> _What the task asks_
Wherever the word "minibinder" turns up in a line of the entries, copy that line.

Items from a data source
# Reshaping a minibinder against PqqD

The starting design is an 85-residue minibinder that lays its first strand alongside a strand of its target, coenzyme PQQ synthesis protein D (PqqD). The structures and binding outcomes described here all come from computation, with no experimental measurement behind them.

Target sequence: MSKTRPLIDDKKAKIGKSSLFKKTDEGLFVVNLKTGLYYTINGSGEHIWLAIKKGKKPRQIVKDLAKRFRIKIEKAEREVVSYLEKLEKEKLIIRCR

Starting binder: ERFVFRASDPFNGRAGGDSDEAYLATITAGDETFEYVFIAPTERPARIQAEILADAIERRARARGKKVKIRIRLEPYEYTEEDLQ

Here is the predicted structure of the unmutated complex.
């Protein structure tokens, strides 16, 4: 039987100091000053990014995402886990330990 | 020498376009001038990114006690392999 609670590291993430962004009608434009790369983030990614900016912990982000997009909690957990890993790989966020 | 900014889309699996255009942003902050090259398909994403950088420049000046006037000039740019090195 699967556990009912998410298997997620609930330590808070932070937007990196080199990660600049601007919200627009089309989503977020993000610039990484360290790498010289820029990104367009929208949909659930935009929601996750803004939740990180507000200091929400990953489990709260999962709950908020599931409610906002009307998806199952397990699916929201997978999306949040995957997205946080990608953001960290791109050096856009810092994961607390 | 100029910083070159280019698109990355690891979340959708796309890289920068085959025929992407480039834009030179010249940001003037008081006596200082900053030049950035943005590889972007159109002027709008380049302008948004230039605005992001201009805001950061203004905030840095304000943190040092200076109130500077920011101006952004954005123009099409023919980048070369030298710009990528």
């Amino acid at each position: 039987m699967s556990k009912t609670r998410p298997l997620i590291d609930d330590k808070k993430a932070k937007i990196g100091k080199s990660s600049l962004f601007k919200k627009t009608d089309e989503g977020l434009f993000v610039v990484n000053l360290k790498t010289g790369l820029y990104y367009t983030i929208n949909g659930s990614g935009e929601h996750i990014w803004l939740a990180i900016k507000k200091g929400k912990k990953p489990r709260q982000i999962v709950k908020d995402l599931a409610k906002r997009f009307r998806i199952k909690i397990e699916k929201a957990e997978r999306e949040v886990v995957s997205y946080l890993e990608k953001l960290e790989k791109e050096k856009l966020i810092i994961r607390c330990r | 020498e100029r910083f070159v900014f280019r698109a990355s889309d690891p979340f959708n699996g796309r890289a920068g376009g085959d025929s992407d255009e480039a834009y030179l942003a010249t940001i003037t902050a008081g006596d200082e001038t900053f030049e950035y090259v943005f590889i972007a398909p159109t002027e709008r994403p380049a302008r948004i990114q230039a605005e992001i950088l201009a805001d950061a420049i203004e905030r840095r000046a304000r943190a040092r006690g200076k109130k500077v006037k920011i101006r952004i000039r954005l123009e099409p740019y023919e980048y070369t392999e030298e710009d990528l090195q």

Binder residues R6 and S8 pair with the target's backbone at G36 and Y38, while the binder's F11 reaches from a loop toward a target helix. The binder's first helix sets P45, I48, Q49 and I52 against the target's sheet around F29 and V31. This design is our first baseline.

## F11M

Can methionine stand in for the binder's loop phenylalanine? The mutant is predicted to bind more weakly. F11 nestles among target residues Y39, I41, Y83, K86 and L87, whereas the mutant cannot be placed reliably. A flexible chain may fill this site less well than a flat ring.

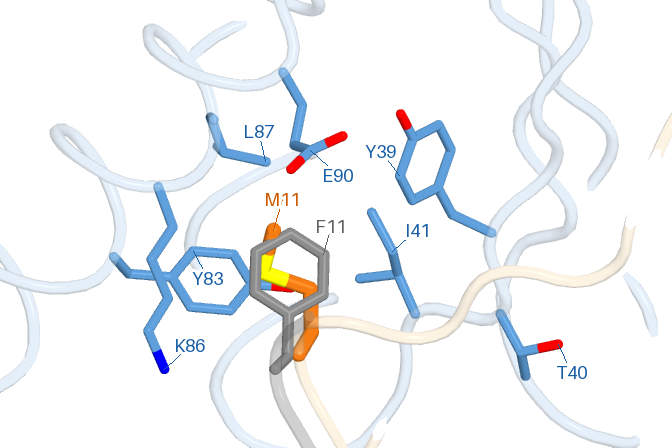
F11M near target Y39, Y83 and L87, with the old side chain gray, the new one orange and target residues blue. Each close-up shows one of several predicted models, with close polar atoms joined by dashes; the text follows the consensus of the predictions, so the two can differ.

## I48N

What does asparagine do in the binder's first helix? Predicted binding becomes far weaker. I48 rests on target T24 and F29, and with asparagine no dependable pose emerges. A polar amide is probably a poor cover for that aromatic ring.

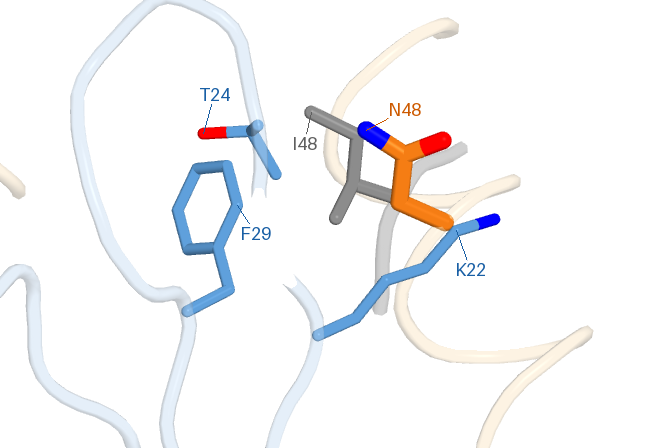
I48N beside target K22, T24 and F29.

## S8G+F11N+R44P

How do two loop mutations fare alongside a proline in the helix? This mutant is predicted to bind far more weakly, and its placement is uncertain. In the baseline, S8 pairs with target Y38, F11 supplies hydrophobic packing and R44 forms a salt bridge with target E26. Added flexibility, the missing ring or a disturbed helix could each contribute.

> _Solution for this task_
# Reshaping a minibinder against PqqD
The starting design is an 85-residue minibinder that lays its first strand alongside a strand of its target, coenzyme PQQ synthesis protein D (PqqD). The structures and binding outcomes described here all come from computation, with no experimental measurement behind them.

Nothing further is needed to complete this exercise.